Context
FreeFall Aerospace operates a novel spherical-reflector allsky antenna in Tucson, Arizona — capable of tracking any object in the visible sky simultaneously, without mechanical steering. CatSat is a 6U CubeSat from the University of Arizona, launched into LEO with an experimental inflatable antenna and a software-defined radio downlink.
DeepBro deployed DeepLink-02 at the FreeFall site to validate the Cognitive Radio Engine against a real, low-SNR, fast-moving target.
What we did
- Connected DeepLink-02 to the FreeFall allsky feed via direct USB / SoapyRemote
- Scheduled passes against the CatSat TLE using Skyfield
- Captured raw IQ at 2.048 MS/s during each pass window
- Ran the AMR engine inline (sub-50ms inference, Jetson Orin Nano)

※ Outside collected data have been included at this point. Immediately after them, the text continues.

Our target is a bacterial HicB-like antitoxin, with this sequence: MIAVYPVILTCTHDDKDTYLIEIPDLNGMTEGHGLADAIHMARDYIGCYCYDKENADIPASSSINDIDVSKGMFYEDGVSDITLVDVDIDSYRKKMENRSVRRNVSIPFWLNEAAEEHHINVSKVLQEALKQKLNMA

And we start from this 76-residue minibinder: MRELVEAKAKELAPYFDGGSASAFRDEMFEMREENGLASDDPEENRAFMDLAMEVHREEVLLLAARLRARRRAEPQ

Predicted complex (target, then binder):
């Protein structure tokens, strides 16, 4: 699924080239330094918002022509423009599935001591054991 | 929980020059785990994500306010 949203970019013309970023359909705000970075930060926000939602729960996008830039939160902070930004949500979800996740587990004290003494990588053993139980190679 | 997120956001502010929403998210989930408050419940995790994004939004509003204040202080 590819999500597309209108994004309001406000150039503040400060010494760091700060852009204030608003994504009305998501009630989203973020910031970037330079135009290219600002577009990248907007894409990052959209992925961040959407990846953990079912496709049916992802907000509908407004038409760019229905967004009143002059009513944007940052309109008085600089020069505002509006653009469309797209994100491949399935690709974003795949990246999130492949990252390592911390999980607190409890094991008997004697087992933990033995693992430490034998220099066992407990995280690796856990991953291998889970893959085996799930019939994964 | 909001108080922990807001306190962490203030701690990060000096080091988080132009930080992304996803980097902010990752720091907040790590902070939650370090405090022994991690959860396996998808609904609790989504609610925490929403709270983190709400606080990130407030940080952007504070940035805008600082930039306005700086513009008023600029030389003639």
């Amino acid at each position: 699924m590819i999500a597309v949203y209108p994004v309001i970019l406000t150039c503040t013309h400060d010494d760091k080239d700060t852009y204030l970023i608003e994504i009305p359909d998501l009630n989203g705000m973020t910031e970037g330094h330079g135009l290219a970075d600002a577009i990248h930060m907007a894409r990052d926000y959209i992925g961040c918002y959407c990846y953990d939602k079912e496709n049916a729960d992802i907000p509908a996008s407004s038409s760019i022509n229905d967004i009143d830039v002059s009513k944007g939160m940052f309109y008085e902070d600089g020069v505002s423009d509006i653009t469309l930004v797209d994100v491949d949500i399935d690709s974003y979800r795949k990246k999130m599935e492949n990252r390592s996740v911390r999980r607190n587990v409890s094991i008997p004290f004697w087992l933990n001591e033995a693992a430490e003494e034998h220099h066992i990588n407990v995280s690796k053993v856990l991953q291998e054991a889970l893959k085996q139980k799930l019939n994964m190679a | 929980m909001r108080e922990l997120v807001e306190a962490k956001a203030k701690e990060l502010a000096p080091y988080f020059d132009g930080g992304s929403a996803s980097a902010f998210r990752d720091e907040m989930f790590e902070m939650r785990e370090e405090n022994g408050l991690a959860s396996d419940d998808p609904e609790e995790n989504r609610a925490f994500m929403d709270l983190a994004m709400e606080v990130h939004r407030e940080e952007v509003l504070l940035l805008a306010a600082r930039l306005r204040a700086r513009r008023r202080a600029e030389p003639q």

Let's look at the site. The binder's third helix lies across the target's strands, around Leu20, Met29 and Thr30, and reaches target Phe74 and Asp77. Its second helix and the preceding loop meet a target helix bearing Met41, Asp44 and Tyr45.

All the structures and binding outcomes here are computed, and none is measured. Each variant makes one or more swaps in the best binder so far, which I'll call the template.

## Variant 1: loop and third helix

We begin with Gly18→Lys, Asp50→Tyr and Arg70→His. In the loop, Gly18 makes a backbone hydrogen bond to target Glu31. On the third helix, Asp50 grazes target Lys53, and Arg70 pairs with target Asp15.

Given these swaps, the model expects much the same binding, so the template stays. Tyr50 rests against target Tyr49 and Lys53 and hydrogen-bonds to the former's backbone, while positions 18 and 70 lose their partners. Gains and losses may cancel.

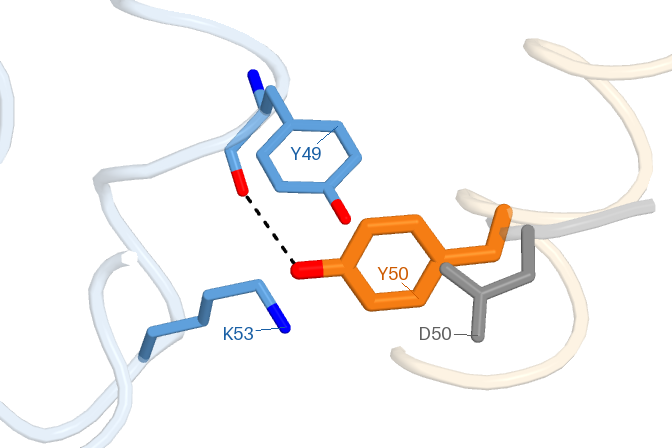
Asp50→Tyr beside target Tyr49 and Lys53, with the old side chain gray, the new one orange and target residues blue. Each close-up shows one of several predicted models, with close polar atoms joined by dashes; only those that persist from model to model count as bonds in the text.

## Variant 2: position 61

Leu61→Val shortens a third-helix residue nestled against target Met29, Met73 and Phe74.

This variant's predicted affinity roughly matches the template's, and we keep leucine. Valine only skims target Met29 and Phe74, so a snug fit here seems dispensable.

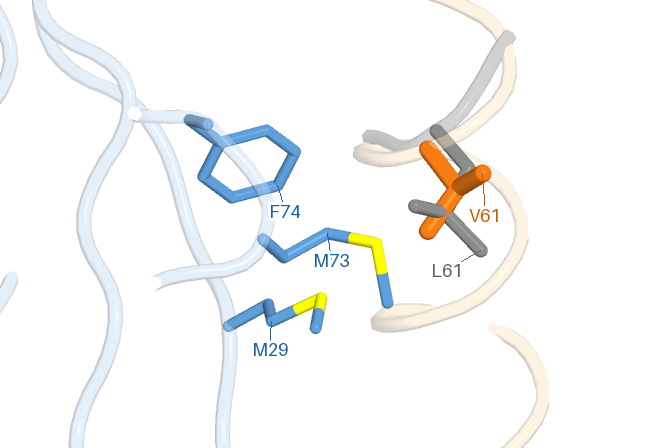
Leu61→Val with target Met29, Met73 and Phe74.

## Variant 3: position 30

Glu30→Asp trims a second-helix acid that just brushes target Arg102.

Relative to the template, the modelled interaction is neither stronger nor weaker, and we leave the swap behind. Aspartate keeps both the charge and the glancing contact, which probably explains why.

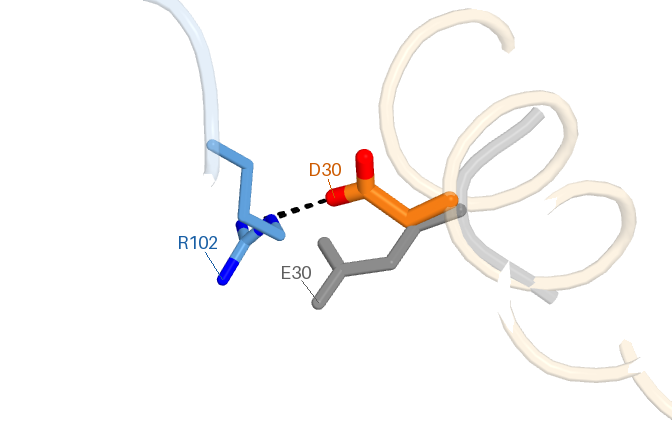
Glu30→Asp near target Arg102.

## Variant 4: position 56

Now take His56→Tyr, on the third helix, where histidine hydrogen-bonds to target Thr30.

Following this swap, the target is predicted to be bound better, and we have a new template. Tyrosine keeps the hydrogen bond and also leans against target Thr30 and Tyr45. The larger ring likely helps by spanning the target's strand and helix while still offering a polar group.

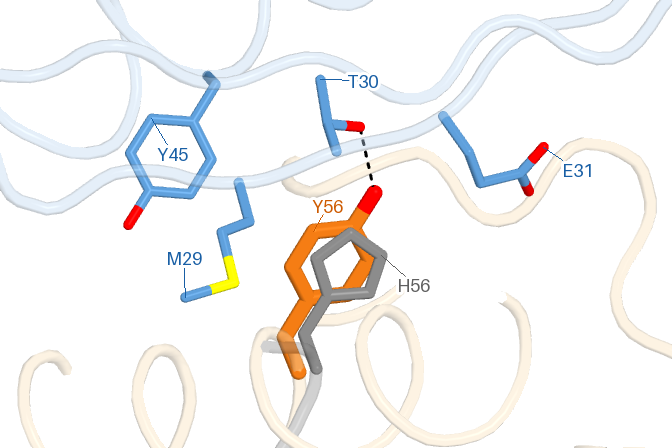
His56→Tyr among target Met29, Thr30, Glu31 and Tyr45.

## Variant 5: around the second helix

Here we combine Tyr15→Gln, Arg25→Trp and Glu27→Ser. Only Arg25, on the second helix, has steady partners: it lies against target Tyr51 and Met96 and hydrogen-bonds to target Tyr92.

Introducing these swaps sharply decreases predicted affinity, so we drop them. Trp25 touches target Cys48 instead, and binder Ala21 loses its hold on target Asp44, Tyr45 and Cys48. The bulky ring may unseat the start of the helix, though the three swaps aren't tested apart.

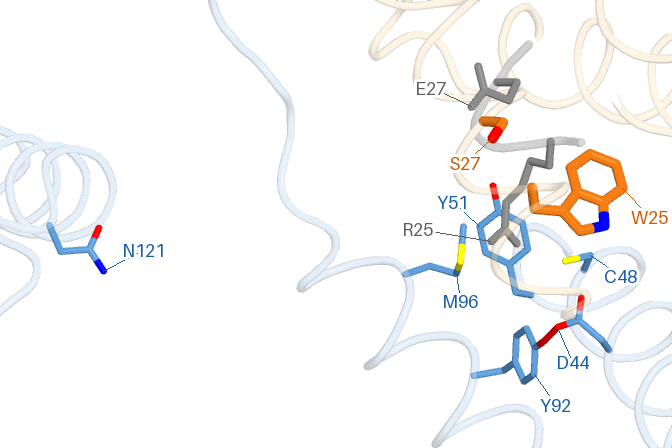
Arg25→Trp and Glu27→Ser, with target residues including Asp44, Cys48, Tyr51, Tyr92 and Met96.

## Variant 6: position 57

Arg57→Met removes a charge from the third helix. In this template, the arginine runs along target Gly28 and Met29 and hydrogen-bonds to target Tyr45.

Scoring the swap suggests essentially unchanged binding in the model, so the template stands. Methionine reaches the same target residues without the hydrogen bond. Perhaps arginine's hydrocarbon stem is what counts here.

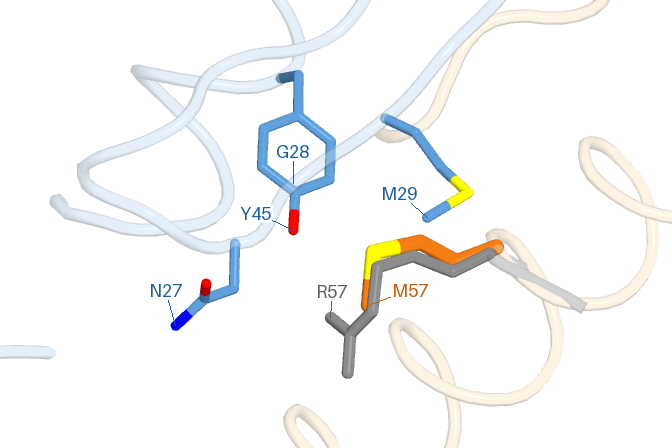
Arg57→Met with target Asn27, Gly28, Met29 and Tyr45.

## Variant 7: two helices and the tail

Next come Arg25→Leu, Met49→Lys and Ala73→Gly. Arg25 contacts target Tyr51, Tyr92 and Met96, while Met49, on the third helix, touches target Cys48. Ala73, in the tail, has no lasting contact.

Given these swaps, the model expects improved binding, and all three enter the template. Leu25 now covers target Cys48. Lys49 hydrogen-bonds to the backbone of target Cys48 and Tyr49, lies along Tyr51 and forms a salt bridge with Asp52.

- Cross-checked classifications against ground-truth where available
Results
The AMR engine reliably classified the downlink modulation across every viable pass, with settled-state confidence above 96% on QPSK and 16QAM signals at SNRs as low as 8 dB. The full IQ → classification → SNR readout pipeline ran end-to-end without dropped frames.
“The DeepBro engine slotted in beside our existing SDR pipeline without any RF chain changes. The latency made it usable as a live decision input, not just a post-hoc analysis tool.”
What’s next
We’re extending this validation toward adaptive modulation selection — feeding AMR classifications back into the demodulator’s decision logic in real time, and measuring the resulting improvement in usable data per pass.